### WHAT IS EXPECTED
Your answer should consist of the lines in the data below that contain "computed".

SUPPLIED MATERIAL: Begin

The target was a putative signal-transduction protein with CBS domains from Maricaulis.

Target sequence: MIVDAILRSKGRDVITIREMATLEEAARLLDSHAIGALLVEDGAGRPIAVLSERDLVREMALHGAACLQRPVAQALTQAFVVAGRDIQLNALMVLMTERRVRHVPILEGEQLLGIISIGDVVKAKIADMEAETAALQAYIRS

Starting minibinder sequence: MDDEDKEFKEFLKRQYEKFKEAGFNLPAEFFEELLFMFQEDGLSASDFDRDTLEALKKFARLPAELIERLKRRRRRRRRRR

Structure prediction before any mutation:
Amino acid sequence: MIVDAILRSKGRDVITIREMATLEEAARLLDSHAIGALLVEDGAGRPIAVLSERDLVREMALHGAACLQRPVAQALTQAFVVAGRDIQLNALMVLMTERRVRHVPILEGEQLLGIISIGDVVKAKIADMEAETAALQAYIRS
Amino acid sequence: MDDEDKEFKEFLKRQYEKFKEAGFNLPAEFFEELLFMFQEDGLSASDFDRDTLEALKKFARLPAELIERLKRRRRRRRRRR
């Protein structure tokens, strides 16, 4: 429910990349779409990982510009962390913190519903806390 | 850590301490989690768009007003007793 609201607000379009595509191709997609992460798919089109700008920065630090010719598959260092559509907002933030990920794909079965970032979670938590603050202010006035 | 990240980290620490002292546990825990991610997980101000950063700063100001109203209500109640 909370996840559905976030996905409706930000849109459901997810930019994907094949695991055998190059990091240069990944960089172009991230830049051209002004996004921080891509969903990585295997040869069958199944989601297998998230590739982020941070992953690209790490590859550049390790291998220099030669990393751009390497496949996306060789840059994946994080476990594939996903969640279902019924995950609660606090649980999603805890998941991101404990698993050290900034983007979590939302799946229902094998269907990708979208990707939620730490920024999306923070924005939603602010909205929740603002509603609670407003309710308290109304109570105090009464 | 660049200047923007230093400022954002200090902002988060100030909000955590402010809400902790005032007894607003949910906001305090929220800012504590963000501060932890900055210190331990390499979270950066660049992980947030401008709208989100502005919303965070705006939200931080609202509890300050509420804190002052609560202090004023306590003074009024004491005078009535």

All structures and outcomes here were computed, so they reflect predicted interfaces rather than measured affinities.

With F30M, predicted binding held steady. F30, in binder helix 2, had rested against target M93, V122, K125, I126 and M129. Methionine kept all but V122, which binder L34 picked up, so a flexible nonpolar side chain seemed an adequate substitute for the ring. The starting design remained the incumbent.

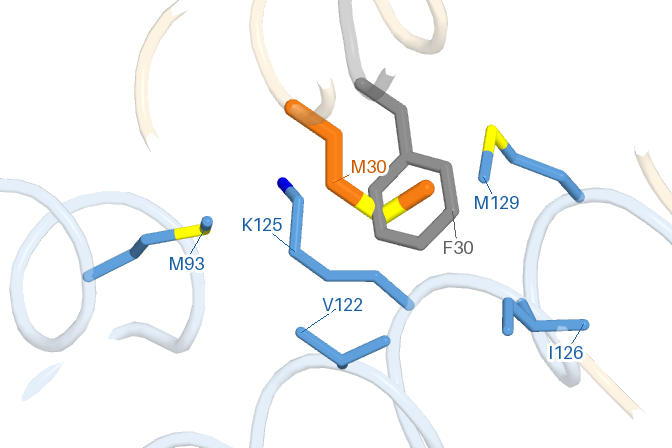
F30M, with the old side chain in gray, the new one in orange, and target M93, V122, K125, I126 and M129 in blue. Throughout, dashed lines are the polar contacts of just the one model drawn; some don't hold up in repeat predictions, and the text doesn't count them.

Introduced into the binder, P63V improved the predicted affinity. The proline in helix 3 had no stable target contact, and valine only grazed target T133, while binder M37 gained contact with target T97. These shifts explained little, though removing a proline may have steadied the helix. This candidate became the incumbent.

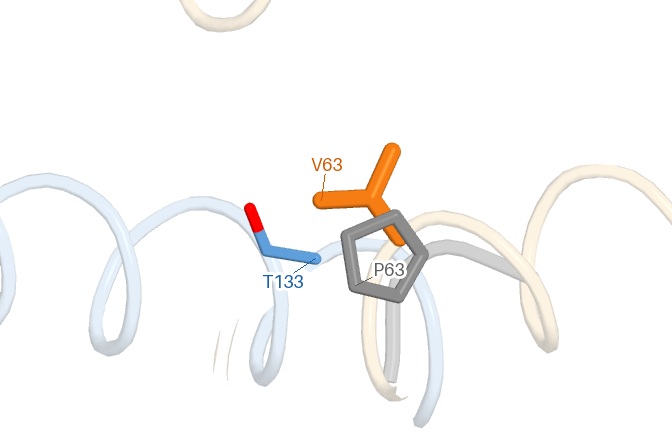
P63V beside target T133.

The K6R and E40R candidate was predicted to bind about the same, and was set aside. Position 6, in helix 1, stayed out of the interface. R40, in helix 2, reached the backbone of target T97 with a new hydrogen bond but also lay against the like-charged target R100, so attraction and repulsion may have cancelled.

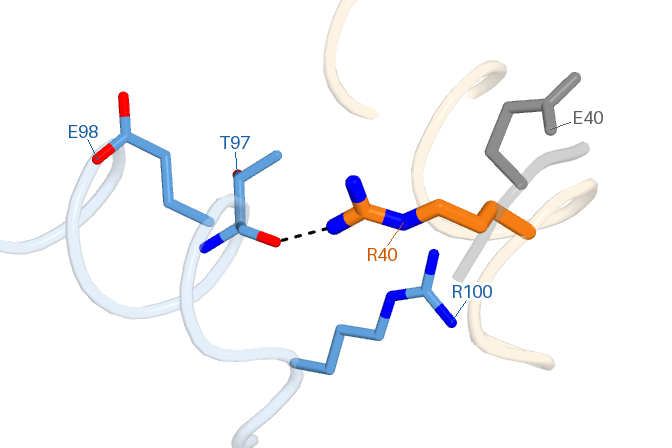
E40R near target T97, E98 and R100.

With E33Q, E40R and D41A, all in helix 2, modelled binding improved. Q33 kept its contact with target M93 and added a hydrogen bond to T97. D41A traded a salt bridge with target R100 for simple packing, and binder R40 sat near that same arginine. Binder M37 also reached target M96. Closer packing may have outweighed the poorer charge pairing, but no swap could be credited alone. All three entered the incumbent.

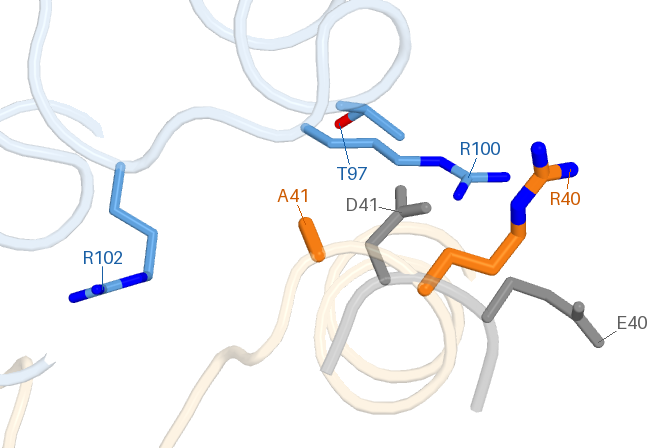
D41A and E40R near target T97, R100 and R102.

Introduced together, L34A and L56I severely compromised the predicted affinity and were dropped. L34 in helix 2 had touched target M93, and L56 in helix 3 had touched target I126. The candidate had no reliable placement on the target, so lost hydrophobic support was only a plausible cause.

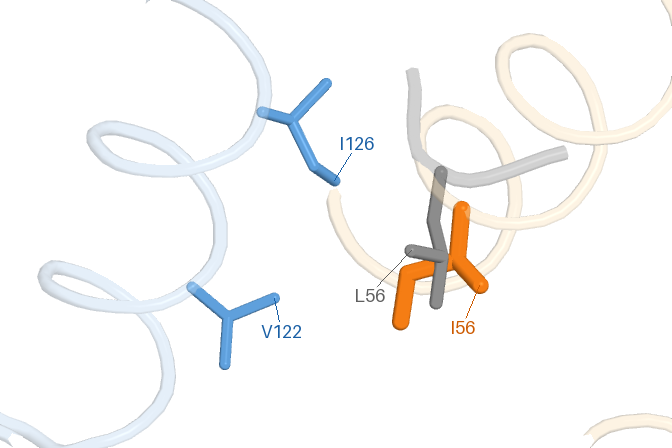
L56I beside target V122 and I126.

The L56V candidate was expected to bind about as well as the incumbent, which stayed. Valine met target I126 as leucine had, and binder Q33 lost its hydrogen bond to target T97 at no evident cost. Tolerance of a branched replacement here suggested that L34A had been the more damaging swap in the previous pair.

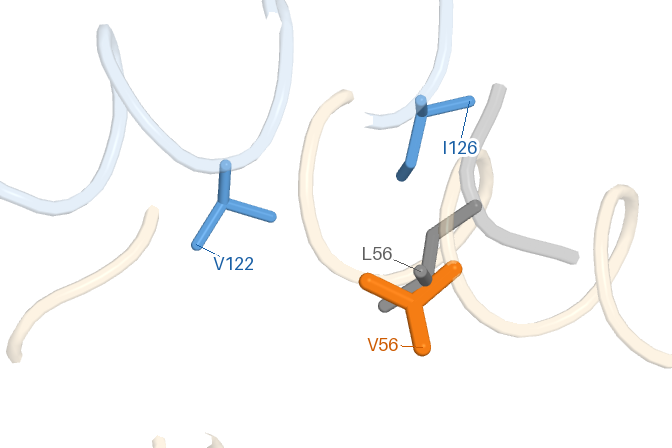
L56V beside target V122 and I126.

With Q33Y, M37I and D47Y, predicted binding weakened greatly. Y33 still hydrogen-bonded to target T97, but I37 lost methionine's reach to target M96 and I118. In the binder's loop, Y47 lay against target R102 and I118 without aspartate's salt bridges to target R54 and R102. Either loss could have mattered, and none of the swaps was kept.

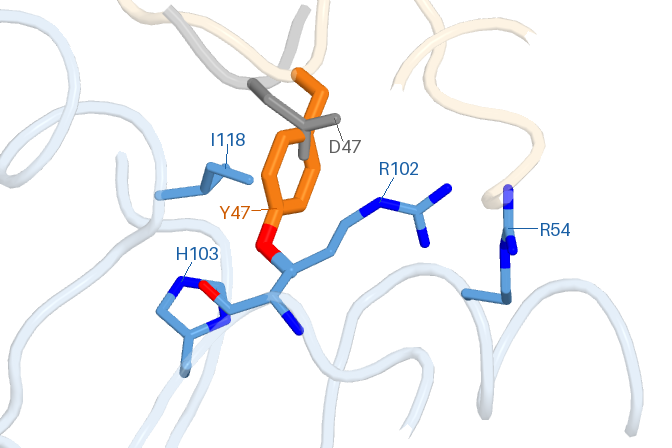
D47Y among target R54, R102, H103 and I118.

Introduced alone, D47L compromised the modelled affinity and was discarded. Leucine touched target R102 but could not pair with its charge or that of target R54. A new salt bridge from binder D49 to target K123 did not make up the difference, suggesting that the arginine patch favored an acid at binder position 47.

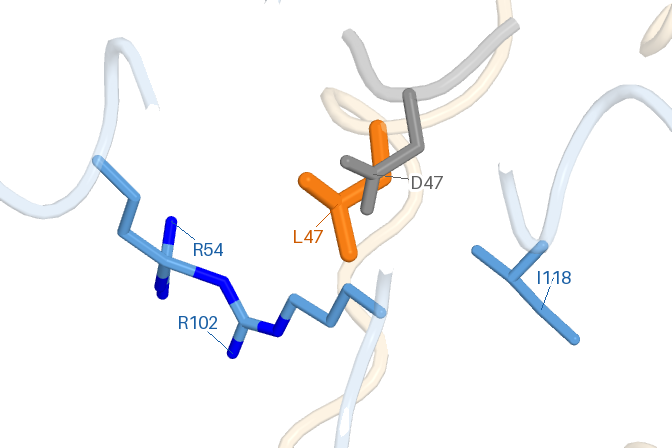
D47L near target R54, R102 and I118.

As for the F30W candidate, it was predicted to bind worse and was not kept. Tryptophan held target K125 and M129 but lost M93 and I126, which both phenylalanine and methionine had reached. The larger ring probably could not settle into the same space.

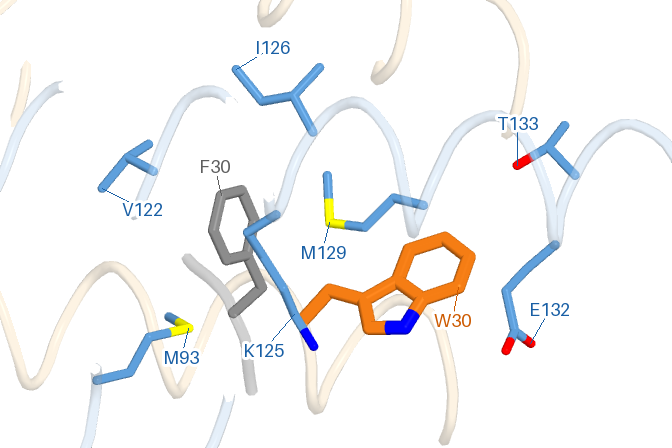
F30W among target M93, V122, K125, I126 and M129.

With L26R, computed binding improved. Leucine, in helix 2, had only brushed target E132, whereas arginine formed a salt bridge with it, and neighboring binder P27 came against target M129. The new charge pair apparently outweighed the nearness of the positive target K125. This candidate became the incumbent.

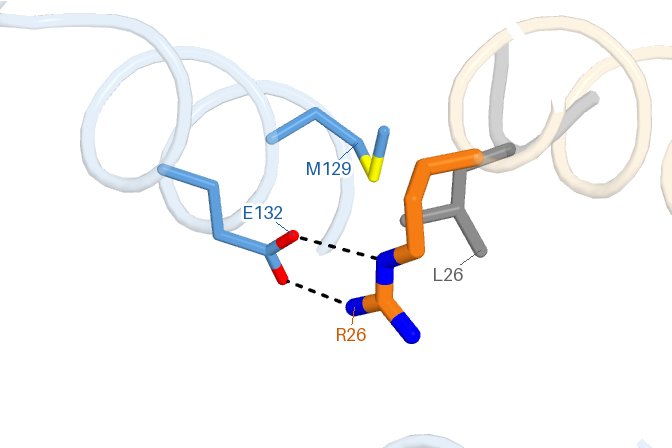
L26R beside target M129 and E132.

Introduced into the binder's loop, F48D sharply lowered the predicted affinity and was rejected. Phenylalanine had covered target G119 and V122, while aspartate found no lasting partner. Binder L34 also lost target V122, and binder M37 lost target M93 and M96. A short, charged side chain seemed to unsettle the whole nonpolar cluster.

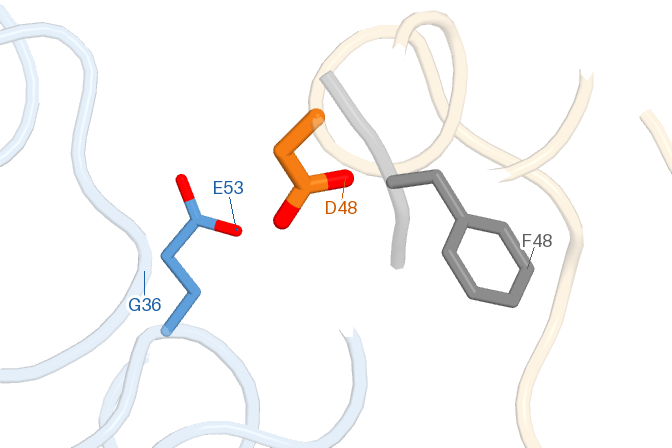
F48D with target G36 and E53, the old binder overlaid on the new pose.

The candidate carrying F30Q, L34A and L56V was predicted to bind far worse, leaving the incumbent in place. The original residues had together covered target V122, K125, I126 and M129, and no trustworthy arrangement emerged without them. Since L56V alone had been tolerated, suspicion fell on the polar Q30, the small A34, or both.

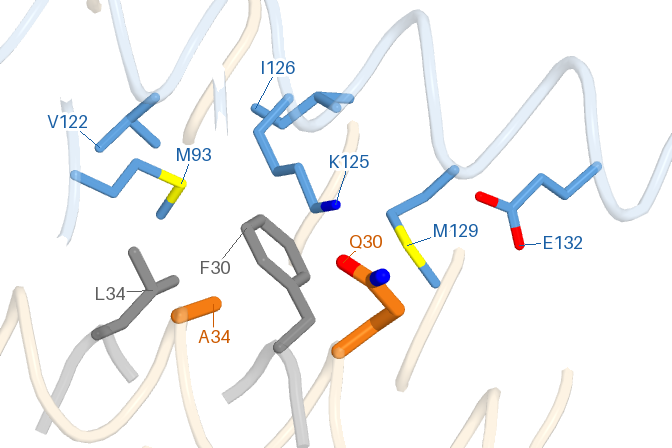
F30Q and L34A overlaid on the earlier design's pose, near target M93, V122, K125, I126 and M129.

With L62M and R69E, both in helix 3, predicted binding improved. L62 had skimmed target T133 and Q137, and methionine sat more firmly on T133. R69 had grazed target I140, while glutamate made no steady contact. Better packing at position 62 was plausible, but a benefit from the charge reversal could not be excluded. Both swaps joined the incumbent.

SUPPLIED MATERIAL: End

### EXERCISE RESPONSE
All structures and outcomes here were computed, so they reflect predicted interfaces rather than measured affinities.
With L26R, computed binding improved. Leucine, in helix 2, had only brushed target E132, whereas arginine formed a salt bridge with it, and neighboring binder P27 came against target M129. The new charge pair apparently outweighed the nearness of the positive target K125. This candidate became the incumbent.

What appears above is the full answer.